A lot of companies use social listening tools to capture and centralize users’ opinions and experiences with their product. These reviews typically come from third-party sites like G2 Crowd and Capterra. These reviews tend to be the most candid, so they often provide highly useful insights.
Types of Product Intelligence Tools
Really, companies gather product intelligence from all the activities related to their product. The most important part is what businesses do with this data — turning it into actionable insights that help them make decisions about their product.

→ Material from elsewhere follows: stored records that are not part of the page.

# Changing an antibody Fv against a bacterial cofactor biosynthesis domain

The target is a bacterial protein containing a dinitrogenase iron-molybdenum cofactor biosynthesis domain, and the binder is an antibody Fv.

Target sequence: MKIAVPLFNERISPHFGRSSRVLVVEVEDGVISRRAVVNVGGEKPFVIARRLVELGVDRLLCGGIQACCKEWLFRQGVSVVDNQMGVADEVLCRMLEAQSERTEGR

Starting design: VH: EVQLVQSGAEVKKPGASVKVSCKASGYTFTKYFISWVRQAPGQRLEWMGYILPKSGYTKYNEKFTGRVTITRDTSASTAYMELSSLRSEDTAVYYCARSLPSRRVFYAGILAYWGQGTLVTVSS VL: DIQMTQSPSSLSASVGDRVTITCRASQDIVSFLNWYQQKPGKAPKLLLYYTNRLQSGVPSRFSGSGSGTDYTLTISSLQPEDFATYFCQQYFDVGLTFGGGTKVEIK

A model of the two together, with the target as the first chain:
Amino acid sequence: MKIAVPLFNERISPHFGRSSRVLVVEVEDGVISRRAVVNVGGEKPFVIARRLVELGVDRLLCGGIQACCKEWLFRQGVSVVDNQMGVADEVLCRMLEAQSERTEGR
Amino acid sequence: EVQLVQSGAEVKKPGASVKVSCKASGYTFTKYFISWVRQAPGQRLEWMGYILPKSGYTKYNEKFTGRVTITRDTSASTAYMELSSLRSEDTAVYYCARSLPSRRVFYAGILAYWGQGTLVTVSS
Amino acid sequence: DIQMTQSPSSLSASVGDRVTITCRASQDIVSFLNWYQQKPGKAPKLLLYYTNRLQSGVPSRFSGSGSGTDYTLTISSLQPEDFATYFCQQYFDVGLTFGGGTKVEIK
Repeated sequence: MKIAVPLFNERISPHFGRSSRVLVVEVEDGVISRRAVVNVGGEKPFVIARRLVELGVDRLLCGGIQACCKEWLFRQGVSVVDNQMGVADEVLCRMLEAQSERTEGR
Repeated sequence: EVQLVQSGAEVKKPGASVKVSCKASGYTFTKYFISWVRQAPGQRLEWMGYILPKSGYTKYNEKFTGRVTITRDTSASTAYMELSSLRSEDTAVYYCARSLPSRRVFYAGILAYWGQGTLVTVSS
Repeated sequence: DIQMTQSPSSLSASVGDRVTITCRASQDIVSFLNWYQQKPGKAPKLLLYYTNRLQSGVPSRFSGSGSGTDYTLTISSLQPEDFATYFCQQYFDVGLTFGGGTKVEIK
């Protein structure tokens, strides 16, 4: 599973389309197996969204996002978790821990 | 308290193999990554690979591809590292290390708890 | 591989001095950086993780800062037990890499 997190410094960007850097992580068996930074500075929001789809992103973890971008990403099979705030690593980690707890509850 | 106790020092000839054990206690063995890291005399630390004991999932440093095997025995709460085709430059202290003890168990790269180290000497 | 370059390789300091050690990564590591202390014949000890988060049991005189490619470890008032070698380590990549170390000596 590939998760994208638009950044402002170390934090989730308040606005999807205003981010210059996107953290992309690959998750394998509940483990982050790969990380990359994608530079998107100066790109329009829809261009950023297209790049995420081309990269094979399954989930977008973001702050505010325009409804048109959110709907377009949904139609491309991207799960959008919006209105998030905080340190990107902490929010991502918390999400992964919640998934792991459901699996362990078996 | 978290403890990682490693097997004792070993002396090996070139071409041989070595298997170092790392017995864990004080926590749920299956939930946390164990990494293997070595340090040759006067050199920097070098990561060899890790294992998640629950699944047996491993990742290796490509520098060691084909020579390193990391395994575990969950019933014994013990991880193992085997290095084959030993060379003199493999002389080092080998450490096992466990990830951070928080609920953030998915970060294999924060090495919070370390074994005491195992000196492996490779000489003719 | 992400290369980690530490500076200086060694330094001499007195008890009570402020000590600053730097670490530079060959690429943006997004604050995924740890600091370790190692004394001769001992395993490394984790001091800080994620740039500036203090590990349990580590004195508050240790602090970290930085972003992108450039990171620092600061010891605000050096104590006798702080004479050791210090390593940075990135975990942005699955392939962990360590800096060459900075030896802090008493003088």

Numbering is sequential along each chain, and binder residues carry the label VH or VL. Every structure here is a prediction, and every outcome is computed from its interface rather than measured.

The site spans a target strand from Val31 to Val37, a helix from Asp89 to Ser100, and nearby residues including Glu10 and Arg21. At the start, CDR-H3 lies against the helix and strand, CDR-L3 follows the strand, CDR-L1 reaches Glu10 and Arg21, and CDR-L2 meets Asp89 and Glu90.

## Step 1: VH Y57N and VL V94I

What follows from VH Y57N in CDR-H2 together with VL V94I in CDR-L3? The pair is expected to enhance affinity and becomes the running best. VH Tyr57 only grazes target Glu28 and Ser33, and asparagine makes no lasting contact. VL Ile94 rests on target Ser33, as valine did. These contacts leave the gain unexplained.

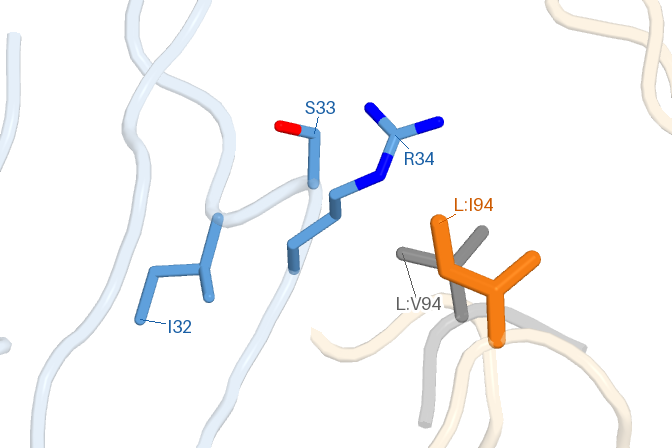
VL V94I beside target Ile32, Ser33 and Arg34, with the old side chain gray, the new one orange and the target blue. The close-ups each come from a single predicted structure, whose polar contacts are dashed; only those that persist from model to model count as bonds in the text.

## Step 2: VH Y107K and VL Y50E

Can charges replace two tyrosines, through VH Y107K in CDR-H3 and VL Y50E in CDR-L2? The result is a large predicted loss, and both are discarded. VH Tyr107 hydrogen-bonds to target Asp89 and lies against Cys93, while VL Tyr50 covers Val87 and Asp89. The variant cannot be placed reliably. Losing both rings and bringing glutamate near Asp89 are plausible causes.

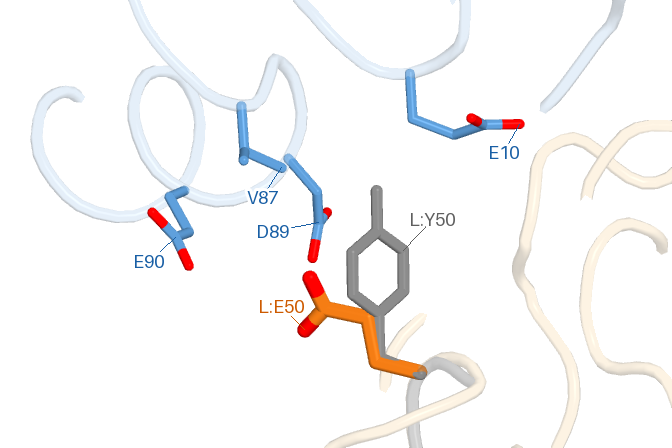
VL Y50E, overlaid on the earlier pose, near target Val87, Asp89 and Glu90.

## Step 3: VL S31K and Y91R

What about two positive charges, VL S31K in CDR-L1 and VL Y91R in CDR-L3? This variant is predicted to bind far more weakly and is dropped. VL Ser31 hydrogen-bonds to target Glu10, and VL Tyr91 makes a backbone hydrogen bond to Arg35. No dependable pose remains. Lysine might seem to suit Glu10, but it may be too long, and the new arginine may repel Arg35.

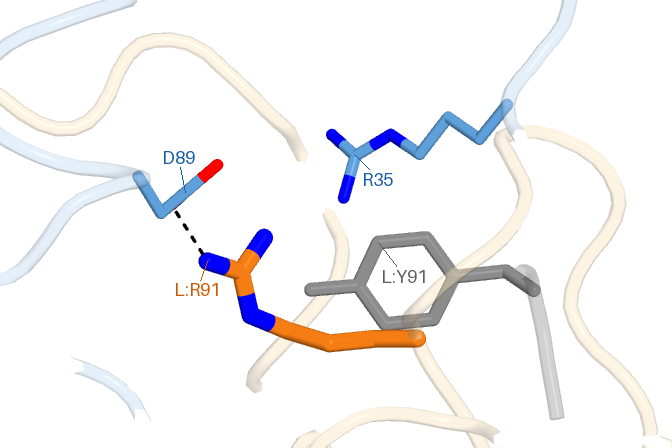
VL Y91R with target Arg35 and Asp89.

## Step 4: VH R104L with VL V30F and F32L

There are several tools a company uses to capture valuable information about their product, how it’s used, and whether it’s been successful:
- Product analytics platforms
- Helpdesk and AI chatbot software
- Survey and feedback tools
- Social listening platforms
- A/B testing and heatmap tools
- Customer data platforms (CDPs)
- Databases and data warehouses
Each of these tools is specifically designed to capture and help analyze product intelligence data. Companies have to integrate them to gain a more holistic view of their product’s performance.
People Also Ask
What is the role of product intelligence?
The main goal of product intelligence is to inform product development decisions. It’s used to understand customer needs and wants, what features they’re using and not using, and how the product fits into their lives. Product intelligence helps teams make data-driven decisions about feature development, pricing strategies, and UX design.
What is an example of product intelligence?
Suppose a company typically takes one month to onboard its new customers. After making the process more interactive and simplifying the product, a reduction in time to first value would indicate that customers are finding the product easier to use.
After rolling out product updates, they look at onboarding milestones and product usage data. This is an example of product intelligence — if onboarding times decrease over the course of a few months, the company knows its updates were impactful. If not, their changes were unsuccessful.